**Your objective:** In the material below, the lines containing the word "loop" are required; copy each of them.

'''

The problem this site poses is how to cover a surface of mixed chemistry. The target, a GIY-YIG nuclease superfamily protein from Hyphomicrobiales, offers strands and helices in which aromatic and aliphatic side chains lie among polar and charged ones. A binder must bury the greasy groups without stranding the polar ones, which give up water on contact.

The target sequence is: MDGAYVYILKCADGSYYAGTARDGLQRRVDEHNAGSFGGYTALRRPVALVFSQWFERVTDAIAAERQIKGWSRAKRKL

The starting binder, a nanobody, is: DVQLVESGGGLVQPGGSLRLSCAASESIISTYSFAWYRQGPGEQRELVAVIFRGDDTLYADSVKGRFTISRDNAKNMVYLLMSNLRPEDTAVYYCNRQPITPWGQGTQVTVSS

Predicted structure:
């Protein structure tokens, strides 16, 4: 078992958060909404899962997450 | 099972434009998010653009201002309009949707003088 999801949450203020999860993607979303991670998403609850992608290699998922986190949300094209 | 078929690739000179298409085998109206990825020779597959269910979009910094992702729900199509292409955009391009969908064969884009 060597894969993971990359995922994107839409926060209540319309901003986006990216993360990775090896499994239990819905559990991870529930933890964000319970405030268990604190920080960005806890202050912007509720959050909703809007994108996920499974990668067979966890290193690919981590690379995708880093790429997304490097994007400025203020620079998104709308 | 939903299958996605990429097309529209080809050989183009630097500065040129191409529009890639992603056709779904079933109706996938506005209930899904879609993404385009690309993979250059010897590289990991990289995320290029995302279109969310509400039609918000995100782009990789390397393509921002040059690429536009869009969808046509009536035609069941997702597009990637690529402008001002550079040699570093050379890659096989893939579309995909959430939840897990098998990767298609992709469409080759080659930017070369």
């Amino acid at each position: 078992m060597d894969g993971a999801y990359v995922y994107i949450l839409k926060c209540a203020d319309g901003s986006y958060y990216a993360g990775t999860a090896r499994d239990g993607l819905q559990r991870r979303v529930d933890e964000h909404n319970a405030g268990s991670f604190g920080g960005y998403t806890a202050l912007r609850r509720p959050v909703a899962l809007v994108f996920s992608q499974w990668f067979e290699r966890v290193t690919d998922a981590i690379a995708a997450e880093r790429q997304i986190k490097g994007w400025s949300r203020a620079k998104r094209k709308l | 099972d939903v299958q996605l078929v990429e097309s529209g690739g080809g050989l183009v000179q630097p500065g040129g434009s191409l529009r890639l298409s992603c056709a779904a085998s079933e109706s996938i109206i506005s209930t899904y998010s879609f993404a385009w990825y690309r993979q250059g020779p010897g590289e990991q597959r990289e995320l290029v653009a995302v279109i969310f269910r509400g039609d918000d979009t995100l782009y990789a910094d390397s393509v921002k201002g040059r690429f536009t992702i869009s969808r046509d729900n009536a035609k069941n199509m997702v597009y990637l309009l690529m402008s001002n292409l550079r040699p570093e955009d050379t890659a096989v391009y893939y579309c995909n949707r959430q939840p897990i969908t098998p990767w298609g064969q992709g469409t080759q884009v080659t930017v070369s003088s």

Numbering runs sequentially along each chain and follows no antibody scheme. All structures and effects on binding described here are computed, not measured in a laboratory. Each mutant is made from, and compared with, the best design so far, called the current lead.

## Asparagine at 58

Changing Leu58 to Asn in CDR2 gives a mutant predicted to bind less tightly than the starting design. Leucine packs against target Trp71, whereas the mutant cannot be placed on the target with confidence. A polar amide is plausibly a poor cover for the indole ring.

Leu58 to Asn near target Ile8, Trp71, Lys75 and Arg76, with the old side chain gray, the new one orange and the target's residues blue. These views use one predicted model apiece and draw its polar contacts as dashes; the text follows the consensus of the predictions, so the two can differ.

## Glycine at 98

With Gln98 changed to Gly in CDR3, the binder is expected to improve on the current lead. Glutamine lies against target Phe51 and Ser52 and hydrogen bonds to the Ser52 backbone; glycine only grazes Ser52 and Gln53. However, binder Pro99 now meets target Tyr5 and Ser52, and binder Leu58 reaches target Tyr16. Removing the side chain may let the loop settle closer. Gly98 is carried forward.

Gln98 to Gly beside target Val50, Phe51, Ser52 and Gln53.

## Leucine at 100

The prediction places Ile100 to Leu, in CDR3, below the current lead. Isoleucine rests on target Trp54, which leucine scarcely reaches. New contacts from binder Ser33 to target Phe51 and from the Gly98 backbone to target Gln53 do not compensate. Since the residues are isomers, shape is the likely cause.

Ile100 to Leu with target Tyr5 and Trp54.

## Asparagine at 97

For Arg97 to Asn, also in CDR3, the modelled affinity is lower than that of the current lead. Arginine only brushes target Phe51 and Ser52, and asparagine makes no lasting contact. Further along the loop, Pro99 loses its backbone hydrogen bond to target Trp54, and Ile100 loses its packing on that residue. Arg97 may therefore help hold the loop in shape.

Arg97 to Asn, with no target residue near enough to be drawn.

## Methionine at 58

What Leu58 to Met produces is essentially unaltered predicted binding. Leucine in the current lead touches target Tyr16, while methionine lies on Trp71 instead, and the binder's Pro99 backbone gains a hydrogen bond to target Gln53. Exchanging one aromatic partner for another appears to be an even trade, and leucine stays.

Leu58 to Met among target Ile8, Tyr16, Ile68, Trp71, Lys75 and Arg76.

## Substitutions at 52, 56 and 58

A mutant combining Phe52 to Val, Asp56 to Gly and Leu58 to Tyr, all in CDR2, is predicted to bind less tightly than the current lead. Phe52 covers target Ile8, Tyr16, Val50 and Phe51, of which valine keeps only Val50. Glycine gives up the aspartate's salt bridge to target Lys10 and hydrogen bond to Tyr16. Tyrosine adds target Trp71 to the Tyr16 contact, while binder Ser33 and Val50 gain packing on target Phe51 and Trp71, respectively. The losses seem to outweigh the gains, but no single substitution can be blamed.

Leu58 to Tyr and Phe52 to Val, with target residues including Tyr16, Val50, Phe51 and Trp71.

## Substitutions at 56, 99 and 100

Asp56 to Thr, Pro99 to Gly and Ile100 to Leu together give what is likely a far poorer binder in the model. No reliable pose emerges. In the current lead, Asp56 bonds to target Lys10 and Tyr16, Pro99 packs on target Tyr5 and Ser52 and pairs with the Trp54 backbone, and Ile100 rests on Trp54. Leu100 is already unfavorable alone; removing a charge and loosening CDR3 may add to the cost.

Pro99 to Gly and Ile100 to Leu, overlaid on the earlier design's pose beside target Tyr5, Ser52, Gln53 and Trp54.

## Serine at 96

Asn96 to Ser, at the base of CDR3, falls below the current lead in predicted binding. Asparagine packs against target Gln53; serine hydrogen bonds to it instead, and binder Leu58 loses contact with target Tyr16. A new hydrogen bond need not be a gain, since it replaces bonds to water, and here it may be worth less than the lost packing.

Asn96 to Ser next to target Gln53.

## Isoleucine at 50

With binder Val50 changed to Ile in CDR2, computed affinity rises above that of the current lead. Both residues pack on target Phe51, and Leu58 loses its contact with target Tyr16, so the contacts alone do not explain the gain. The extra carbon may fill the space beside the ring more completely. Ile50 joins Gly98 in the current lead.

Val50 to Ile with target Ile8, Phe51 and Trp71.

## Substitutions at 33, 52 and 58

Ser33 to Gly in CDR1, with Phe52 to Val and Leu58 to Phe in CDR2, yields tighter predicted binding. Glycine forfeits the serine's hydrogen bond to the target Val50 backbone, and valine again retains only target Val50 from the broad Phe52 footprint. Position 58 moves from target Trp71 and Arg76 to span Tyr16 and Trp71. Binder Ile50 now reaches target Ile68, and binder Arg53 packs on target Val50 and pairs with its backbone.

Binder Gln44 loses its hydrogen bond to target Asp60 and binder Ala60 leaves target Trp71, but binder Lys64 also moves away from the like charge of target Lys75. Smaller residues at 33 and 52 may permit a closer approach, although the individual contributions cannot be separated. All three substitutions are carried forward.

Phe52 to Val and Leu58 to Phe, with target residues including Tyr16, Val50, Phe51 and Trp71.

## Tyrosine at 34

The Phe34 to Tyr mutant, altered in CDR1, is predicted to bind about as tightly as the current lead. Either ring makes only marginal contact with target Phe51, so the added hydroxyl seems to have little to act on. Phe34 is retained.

'''

**Task result:**
With Gln98 changed to Gly in CDR3, the binder is expected to improve on the current lead. Glutamine lies against target Phe51 and Ser52 and hydrogen bonds to the Ser52 backbone; glycine only grazes Ser52 and Gln53. However, binder Pro99 now meets target Tyr5 and Ser52, and binder Leu58 reaches target Tyr16. Removing the side chain may let the loop settle closer. Gly98 is carried forward.
For Arg97 to Asn, also in CDR3, the modelled affinity is lower than that of the current lead. Arginine only brushes target Phe51 and Ser52, and asparagine makes no lasting contact. Further along the loop, Pro99 loses its backbone hydrogen bond to target Trp54, and Ile100 loses its packing on that residue. Arg97 may therefore help hold the loop in shape.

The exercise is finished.